Joseph Roth: Perlefter

I’ve just begun Roth’s Perlefter, a novel he abandoned several years before he died (a state I see as categorically different from a novel unfinished because of death…) So I can’t say if I will like it or not, but I already love this from the (apparently) unfinished first chapter: “Professor Tobias was the only man in our town with a top hat. As he had holes in his pockets he needed to wear such a hat. On his head he comfortably hid an inkwell and a feather. This had the disadvantage that he could not offer greetings to anyone.”

If you’re new to Roth, go for Rebellion or Hotel Savoy for early work with an absurdist bent, or Right and Left or Radetzky March for the later realism.

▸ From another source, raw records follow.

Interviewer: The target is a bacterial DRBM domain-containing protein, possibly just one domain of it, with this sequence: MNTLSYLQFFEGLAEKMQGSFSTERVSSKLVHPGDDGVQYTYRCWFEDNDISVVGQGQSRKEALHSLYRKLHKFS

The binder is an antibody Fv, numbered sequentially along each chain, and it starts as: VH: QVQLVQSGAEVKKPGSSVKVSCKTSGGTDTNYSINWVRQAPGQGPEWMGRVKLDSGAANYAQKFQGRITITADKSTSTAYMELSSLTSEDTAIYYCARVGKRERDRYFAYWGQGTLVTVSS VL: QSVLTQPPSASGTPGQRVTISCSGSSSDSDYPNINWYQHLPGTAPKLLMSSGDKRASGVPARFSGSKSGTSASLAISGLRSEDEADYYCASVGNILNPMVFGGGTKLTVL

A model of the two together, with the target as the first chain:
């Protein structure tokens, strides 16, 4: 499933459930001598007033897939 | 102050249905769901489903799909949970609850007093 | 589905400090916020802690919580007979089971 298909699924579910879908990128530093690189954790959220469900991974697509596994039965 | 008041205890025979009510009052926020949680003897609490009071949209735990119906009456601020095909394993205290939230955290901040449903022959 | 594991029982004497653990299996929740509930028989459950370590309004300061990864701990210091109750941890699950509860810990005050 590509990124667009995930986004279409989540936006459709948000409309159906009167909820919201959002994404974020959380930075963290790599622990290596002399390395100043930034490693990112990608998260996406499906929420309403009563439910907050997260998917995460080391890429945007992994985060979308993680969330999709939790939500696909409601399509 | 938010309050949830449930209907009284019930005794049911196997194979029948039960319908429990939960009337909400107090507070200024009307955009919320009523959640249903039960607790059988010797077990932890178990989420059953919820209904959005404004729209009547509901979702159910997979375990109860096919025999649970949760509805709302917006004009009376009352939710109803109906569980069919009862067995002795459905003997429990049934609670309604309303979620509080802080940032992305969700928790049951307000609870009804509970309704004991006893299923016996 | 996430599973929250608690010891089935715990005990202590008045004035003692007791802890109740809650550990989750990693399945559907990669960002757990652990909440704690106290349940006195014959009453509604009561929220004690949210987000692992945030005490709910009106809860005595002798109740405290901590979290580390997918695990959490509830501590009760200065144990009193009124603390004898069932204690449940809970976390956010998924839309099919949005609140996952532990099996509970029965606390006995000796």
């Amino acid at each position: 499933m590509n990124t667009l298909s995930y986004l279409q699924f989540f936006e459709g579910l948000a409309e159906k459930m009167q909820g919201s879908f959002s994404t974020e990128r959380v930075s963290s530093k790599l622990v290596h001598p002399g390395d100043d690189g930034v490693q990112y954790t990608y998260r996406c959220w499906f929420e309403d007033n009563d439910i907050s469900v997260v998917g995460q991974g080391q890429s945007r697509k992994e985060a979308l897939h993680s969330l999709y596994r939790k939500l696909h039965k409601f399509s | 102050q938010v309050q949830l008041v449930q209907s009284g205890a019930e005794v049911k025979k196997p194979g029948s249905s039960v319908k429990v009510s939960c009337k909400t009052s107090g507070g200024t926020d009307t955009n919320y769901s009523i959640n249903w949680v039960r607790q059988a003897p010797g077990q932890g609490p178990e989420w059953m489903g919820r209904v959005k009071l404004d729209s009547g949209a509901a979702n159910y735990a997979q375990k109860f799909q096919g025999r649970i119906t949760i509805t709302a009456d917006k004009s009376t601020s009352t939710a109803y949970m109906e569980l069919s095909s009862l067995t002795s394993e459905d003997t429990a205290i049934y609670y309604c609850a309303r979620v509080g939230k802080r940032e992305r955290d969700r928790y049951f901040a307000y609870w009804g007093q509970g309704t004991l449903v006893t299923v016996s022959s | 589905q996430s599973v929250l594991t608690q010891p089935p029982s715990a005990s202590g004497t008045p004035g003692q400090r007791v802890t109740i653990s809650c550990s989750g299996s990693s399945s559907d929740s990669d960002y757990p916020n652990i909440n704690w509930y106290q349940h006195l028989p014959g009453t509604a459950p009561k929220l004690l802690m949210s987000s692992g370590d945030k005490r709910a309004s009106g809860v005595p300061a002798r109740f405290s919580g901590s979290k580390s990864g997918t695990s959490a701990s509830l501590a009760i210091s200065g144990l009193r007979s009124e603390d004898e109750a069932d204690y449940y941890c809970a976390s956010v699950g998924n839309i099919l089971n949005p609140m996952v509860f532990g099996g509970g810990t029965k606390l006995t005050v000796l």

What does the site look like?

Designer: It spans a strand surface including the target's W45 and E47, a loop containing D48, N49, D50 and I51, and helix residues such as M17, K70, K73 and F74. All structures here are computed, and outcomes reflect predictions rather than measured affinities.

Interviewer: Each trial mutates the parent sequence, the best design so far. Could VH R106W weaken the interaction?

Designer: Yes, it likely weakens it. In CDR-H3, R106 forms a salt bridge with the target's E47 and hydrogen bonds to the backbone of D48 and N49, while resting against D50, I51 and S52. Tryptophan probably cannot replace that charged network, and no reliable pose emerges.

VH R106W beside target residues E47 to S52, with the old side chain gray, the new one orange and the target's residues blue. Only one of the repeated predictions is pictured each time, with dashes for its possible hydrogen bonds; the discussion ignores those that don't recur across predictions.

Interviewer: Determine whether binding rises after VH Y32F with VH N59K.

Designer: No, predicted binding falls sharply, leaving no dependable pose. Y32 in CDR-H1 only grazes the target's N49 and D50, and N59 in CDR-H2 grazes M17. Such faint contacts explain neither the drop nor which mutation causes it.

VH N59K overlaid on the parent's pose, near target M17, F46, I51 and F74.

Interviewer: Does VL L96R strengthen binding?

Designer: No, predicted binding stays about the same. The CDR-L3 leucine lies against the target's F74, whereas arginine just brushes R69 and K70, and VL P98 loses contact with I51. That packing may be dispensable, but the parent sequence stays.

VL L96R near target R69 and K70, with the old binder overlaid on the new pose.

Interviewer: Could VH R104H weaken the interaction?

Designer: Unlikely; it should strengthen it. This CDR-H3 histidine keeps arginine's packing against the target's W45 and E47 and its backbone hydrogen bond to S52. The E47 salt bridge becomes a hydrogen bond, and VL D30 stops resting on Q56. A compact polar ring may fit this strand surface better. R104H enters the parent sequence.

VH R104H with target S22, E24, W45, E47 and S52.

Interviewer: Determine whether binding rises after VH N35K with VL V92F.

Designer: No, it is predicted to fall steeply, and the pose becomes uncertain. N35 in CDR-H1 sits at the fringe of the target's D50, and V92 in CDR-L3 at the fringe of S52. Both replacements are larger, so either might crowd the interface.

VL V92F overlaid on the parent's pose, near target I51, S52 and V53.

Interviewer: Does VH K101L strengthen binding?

17 thoughts on “Joseph Roth: Perlefter

  1. Sheila Ryan

    Renner, I really need to read me some Joseph Roth. Especially seeing as how you crack me up when you say “Joseph Roth” aloud.

  2. Daryl Scroggins

    I like that category of abandoned work. It tends to be best the crazier the writer is (or was). Great throbbing plans for epic explorations of the human condition–set aside for observations of sunlight crossing a floor.

  3. Sheila Ryan

    I’m adopting “abandoned work” as a category next time I organize the papers of a literary individual.

  4. Cooper

    So far I’m not very much in love with Perlefter. The short first chapter was rather lovely. Chapter two and chapter three (so far) are more like essay–“character study”–than narration.

  5. Sheila Ryan

    Be that as it may, Renner, I’m struck by your — what? curiosity? — to see what Roth may have been up to before he abandoned the book. Giving it a chance in the event there’s something there.

    “Curiosity” does not quite capture what I’m struggling to convey.

    Maybe what I have in mind is more like “We keep on reading/Because we’re optimists.”

  6. Daryl Scroggins

    Michael, people who know what will last and have a taste for it will never abandon your work. For instance, your recent story (posted here) about checking on the eternally barking dog across the street is for me a signpost in my psyche pointing to the possibility of making true things.

  7. Sheila Ryan

    Okay, MGS, I got 20 minutes or thereabouts, so I can tell people to go read some of your stories at http://www.michaelgrantsmith.com.

    ‘Cause they are right fine and will sometimes give a person that feeling that’s like iron filings down a tube runs from the back of their skull down into their spine.

    But not in a bad way.

  8. Sheila Ryan

    I guess we kinda hijacked Renner’s post about Joseph Roth. But the way I see it, Joseph Roth is dead (rest his soul, if his soul requires rest), and Michael Grant Smith is alive.

    Which doesn’t mean you can’t read the both of them. Joseph Roth. And Michael Grant Smith.

  9. Erica Braverman

    I’d never heard of Joseph Roth until this post. Cooper, if it gets better, let me know and I’ll add it to my to read list. In the meantime, I’ve got some MGS to read.

  10. Sheila Ryan

    I keep thinking I’ll spot Roth’s “Radetsky March” in a bookstore, but I’m thinking I gotta drive to Madison for that kind of luck.

    They do say you can order books from places afar. And there are libraries and this thing called inter-library loan. And these new-fangled e-books the kids talk about.

    So I shouldn’t let my driftless regional residency stand between me and Joseph Roth. Not really.